Top BBA Schools in Connecticut

By | April 27, 2018

We have found 5 undergraduate business schools in Connecticut that offer full-time BBA programs leading to a Bachelor of Business Administration degree. Check the following list to see acceptance rate, in-state and out-of-state tuition as well as total enrollment for each of Connecticut BBA colleges.

  • CAMPINGSHIP: Historical and genealogical overview of state Connecticut. Includes population and religion as well as landmarks and major counties in Connecticut.

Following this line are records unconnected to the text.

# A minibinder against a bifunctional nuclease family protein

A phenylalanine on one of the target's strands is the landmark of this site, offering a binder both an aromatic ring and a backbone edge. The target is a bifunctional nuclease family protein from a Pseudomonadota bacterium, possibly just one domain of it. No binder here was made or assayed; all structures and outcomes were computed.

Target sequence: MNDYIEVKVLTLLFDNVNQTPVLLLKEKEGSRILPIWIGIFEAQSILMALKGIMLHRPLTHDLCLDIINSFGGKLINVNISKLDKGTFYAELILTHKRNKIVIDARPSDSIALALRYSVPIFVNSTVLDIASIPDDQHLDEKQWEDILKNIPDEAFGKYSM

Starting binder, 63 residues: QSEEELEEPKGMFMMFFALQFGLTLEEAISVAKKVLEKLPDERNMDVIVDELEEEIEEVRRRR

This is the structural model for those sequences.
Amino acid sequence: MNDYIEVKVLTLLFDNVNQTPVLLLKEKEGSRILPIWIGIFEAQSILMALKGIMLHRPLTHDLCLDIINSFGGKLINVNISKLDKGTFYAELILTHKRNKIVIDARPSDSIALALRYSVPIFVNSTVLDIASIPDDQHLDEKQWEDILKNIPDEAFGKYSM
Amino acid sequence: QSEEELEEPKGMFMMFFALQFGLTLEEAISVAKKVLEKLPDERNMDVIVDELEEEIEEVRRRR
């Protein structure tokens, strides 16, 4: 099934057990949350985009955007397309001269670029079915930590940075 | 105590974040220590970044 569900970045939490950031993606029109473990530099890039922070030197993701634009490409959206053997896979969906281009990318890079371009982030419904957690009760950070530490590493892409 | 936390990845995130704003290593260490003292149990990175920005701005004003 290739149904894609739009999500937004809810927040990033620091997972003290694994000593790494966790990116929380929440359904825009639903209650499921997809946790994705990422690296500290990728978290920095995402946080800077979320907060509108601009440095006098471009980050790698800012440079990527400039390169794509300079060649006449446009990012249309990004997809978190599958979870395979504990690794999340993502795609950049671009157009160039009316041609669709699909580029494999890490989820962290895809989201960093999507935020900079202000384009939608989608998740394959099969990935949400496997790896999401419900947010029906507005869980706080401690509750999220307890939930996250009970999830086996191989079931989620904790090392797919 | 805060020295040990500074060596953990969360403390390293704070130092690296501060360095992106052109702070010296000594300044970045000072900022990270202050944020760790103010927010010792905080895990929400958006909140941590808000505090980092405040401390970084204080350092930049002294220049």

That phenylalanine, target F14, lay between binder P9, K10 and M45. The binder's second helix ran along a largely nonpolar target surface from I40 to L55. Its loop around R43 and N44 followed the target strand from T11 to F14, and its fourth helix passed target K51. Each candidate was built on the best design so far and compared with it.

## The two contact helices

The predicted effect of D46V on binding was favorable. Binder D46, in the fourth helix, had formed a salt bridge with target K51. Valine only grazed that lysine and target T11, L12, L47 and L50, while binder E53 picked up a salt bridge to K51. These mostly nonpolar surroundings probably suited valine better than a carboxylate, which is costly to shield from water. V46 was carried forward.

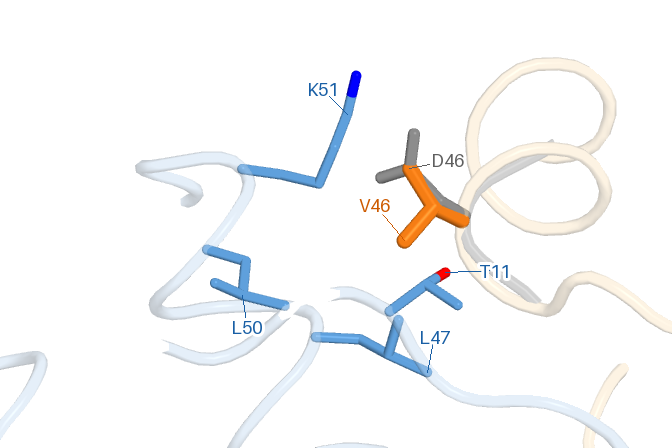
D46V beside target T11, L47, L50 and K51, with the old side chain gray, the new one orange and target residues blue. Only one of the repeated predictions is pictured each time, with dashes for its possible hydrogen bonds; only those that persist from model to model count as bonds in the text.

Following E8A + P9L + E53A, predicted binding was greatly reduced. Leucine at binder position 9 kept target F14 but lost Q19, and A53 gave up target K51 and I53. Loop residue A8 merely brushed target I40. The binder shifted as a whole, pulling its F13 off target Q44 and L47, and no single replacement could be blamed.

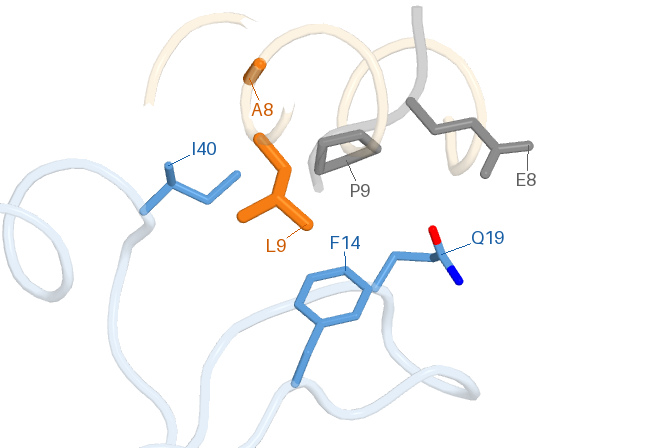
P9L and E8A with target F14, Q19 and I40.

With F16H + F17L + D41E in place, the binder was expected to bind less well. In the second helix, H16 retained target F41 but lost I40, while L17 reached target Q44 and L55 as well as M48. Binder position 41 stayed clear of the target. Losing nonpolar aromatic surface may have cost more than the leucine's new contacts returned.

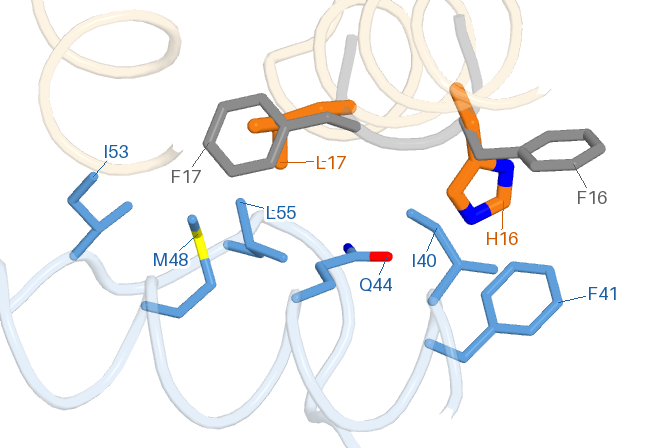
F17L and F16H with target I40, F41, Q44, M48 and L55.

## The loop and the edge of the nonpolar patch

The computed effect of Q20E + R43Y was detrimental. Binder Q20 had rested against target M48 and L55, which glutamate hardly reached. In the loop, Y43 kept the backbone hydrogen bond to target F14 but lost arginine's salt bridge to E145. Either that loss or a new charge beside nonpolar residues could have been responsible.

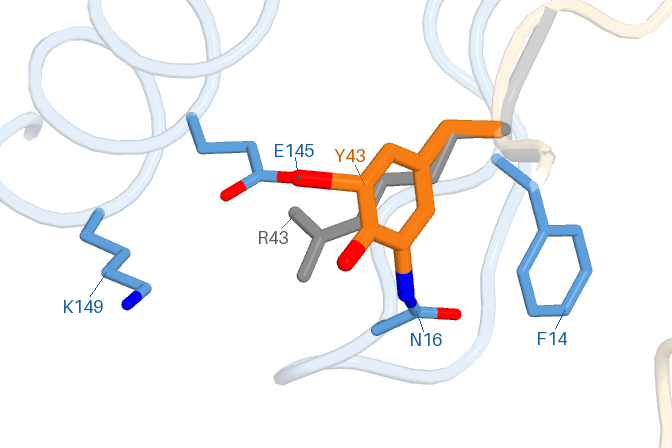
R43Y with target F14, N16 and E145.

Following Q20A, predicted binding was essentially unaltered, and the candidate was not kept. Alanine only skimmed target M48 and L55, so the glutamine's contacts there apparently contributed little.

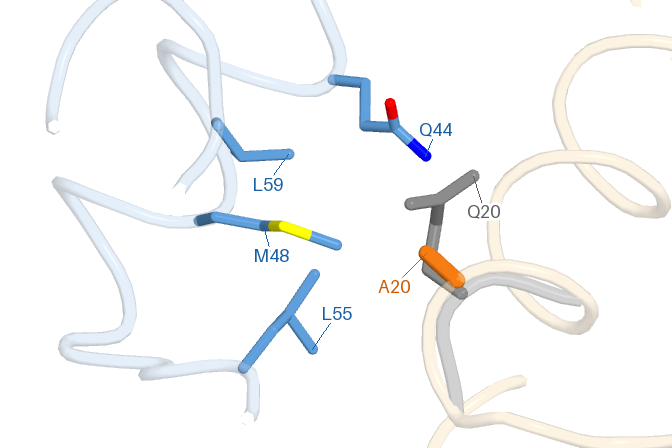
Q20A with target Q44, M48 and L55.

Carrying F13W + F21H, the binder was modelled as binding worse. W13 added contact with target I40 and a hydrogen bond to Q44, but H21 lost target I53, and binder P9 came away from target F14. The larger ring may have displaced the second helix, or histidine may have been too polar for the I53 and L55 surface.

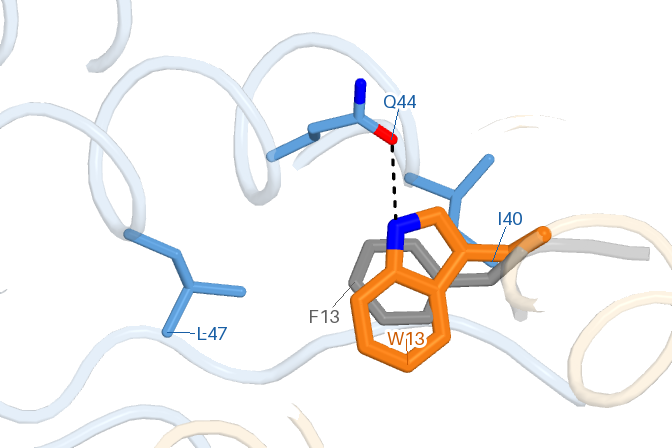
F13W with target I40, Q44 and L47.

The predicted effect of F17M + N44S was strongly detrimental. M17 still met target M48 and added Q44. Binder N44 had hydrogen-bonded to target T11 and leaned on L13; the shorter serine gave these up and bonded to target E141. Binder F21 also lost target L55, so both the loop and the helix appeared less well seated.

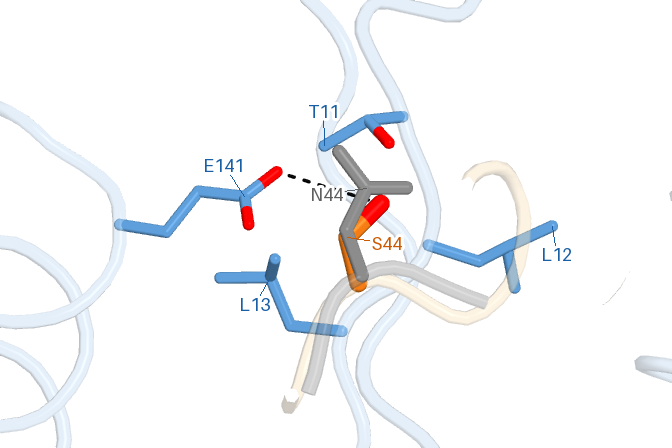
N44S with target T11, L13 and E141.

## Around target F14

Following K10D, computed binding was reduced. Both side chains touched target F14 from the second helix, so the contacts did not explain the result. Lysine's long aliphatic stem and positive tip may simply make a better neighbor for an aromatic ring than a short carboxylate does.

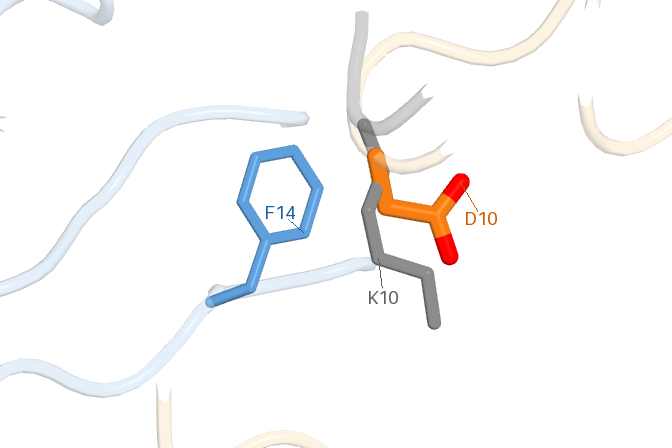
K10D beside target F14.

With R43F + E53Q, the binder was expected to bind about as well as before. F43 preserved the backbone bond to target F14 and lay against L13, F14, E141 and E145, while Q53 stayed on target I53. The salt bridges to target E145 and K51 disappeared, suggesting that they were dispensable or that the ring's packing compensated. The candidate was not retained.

List of Best Undergraduate Business Schools in Connecticut

Rank Undergraduate Business Schools
1 University of Connecticut
2131 Hillside Road, Unit 3088 Storrs, CT 06269
In-State Tuition: $10,416
Out-of-State Tuition: $26,880
Application Deadline: Feb 1
Acceptance Rate: 49.7%
School Setting: rural
Total Enrollment: 17,008University of Connecticut Undergraduate Business
2 United States Coast Guard Academy
15 Mohegan Avenue New London, CT 06320
In-State Tuition: $0
Out-of-State Tuition: $0
Application Deadline: Feb 1
Acceptance Rate: 24.6%
School Setting: suburban
Total Enrollment: 973United States Coast Guard Academy Undergraduate Business
3 Fairfield University
1073 N. Benson Road Fairfield, CT 06824
In-State Tuition: $39,040
Out-of-State Tuition: $39,040
Application Deadline: Jan 15
Acceptance Rate: 64.7%
School Setting: suburban
Total Enrollment: 3,886Fairfield University Undergraduate Business
4 Quinnipiac University
275 Mount Carmel Avenue Hamden, CT 06518
In-State Tuition: $34,250
Out-of-State Tuition: $34,250
Application Deadline: Feb 1
Acceptance Rate: 60.2%
School Setting: suburban
Total Enrollment: 5,971
5 University of Hartford
200 Bloomfield Avenue West Hartford, CT 06117
In-State Tuition: $29,852
Out-of-State Tuition: $29,852
Application Deadline: rolling admission
Acceptance Rate: 68.4%
School Setting: suburban
Total Enrollment: 5,516

Early History of Connecticut

On the territory of the modern state of Connecticut, by the time the first European colonists appeared, the Indians of the Algonquian people, the Mohegans, lived. At the beginning of the 17th century, the Pequot Indians broke away from the Mohegan and occupied a dominant position.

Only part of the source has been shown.